The secret assurances which had been given to Italy in the Compact of London were probably the cause of prolonging the war, with its enormous slaughter, for more than a year. In the Spring of 1917, secret negotiations were pursued between the Emperor of Austria, the President and Premier of France, and the British Prime Minister. The intermediaries in these negotiations were the Bourbon Princes Sixtus and Xavier, brothers of the Empress of Austria. The negotiations were carried on from Switzerland with a confidential envoy of the Emperor of Austria. Only the Emperor, the Empress and the Duchess of Parma were in the secret. Count Czernin, the Austro-Hungarian Minister of Foreign Affairs at this time, at first knew only of the general fact, not of the details. A note of Count Czernin, with a secret personal note written by the Emperor, were brought to Prince Xavier and taken by him to Paris. The proposals in Count Czernin’s note related to the restoration and indemnification of Belgium, and the German renunciation of Alsace-Lorraine, which “Austria-Hungary naturally would not oppose.” Count Czernin stated that Austria-Hungary could not make a separate peace; that it had no idea of crushing Servia, but needed guarantees against such affairs as led to the murder at Sarajevo; that Austria-Hungary had no desire of crushing Roumania, etc. The secret addenda made by the Emperor, without the knowledge of Count Czernin, stated: “We will support France and exercise pressure on Germany with all means [in connection with Alsace-Lorraine]. We are absolutely not in Germany’s hands; it was against Germany’s will that we did not break with America.”
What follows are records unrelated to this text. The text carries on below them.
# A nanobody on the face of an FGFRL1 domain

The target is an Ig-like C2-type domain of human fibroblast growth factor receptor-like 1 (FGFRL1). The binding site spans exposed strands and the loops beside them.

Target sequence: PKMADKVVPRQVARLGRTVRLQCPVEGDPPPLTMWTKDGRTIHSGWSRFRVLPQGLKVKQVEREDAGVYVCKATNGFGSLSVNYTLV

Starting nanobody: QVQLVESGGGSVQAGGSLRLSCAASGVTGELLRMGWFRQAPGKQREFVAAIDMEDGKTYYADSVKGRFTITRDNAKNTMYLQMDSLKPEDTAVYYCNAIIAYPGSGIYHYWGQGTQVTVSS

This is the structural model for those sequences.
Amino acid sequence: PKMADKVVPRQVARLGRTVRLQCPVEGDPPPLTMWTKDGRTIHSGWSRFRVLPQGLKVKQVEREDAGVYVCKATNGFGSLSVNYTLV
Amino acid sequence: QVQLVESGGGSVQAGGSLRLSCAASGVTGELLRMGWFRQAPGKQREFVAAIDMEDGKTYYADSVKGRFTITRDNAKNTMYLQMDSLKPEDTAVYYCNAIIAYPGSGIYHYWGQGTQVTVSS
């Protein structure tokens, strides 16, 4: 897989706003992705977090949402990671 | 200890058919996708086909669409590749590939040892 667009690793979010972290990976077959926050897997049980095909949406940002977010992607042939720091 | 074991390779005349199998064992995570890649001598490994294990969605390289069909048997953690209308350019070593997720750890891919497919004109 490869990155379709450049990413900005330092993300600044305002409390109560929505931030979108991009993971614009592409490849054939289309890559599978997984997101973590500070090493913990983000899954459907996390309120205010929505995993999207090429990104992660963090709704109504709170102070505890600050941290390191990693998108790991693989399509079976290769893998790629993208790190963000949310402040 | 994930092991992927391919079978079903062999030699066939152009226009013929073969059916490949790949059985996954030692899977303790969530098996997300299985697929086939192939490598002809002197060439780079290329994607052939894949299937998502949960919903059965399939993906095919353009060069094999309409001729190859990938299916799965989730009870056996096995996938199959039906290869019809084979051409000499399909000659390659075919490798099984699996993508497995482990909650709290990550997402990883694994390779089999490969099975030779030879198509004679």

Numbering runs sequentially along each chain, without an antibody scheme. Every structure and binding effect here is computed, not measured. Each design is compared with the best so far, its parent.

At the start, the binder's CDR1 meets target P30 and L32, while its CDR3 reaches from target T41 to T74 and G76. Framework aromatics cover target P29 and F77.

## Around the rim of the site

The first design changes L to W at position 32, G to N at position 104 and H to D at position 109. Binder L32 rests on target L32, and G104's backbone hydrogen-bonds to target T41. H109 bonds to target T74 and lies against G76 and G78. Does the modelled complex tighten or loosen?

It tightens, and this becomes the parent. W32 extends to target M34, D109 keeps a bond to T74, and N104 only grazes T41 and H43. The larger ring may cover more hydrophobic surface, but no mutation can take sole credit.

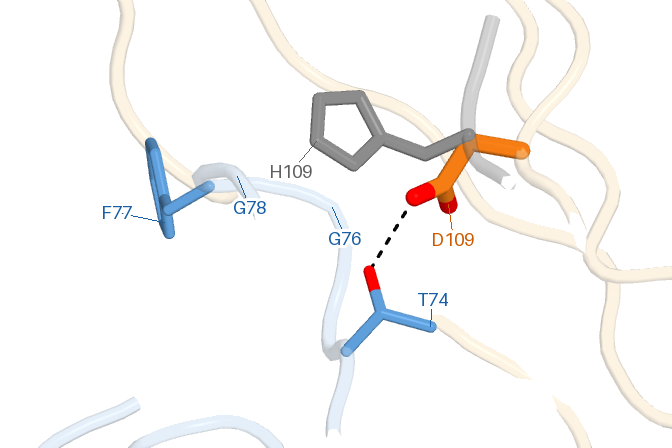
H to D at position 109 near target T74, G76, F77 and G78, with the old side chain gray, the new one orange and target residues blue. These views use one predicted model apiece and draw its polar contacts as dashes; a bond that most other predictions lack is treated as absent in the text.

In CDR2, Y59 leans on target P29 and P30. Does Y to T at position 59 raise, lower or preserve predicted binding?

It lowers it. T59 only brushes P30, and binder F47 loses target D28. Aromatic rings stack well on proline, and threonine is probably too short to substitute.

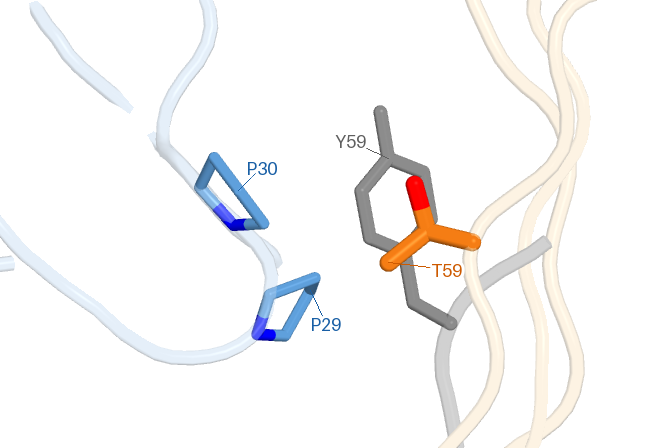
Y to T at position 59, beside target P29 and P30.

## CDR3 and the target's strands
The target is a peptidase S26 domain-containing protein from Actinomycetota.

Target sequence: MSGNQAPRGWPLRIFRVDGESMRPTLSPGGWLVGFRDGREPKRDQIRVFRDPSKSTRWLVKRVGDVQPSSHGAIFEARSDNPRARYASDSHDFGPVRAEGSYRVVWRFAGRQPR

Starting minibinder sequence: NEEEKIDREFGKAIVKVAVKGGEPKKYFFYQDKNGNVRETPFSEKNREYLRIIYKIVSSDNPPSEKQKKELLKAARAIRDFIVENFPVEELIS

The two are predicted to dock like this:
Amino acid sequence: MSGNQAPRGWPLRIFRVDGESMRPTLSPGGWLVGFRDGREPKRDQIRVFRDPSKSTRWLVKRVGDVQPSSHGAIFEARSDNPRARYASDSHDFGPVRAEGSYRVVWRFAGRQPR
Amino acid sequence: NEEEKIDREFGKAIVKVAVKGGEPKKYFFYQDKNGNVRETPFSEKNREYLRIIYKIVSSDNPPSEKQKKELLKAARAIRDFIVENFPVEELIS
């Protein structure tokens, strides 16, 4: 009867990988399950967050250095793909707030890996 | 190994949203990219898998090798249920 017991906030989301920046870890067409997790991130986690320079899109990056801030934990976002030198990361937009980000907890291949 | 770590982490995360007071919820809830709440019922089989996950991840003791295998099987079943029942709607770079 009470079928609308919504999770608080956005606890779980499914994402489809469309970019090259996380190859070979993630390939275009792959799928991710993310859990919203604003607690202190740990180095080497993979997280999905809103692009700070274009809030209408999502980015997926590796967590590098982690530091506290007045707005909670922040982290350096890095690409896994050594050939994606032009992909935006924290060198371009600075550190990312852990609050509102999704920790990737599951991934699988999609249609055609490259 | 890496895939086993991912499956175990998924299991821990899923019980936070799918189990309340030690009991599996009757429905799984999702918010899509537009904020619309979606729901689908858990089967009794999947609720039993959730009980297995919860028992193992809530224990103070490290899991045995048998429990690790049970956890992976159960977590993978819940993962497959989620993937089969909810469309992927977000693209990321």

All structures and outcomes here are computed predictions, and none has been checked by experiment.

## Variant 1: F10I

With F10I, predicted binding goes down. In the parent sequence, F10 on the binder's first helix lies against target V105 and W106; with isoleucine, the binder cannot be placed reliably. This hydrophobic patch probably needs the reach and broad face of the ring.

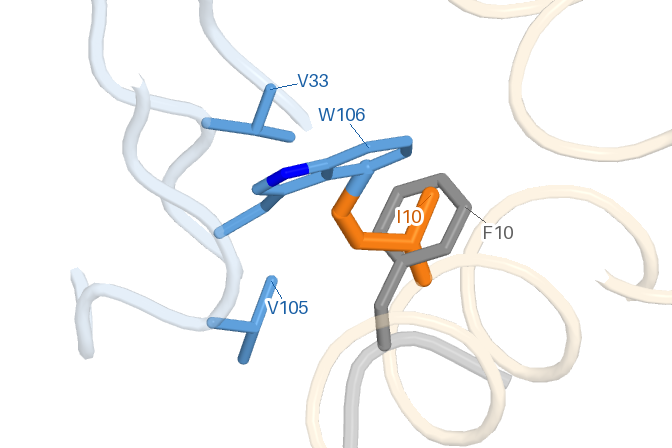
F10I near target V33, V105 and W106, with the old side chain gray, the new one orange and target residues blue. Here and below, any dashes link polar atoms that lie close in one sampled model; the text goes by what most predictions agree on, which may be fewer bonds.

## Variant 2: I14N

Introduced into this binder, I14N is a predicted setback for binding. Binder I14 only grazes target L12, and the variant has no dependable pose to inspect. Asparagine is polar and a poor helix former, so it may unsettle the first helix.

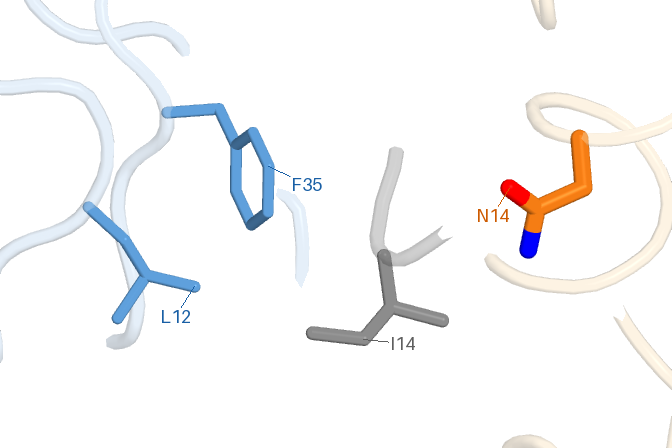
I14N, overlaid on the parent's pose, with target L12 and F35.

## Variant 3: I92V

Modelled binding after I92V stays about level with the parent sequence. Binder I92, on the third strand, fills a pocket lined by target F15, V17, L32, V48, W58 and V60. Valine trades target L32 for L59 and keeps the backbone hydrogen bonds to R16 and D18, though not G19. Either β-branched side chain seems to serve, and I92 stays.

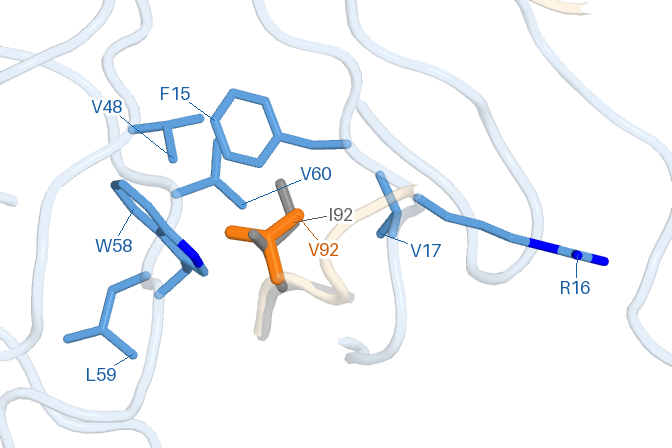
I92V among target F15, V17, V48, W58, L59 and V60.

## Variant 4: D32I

When President Poincaré received the Prince’s report he stated that the secret note afforded a basis for discussion, that he would communicate the two notes, with arrangements of absolute secrecy, to the Premier, and inform the Czar by personal letter, as well as the King of England, and Mr. Lloyd George, “who is a discrete man.” But the President thought that Italy would be the stumbling block. After this interview the Princes proceeded to Vienna for a personal interview with the Emperor, which took place on the night of March 23rd. The Emperor discussed the whole situation, saying that Servia was naturally the friend of Austria, and that all that Austria needed was the suppression of revolutionary propaganda there. He stated that one of the Entente Powers was secretly conversing with Bulgaria; Bulgaria does not know that the secret has leaked out. “It has not much importance, because all these dreams of empire of the East will have to end in the status quo, or very nearly that.” Count Czernin later joined in the conversation, which is described as “rather glacial.” He expressed his belief that peace must be made at any price, and that it might be necessary for Austria to secure a divorce from Germany because the latter would never abandon Alsace-Lorraine. After a second visit, the Emperor gave Prince Xavier an autographed letter, enjoining absolute secrecy because “an indiscretion would force him to send troops to the French front.” The autographed letter of Emperor Charles, dated March 24th, contains the following proposals: That he will support the just French claims to Alsace-Lorraine by all means, using all his personal influence with his allies; Belgium and Servia are to be restored to full sovereignty; Belgium is to secure indemnities for her losses; and Servia is to have access to the Adriatic Sea. On the basis of this letter, discussions took place among the men concerned in France and in England. But Italy remained the obstacle.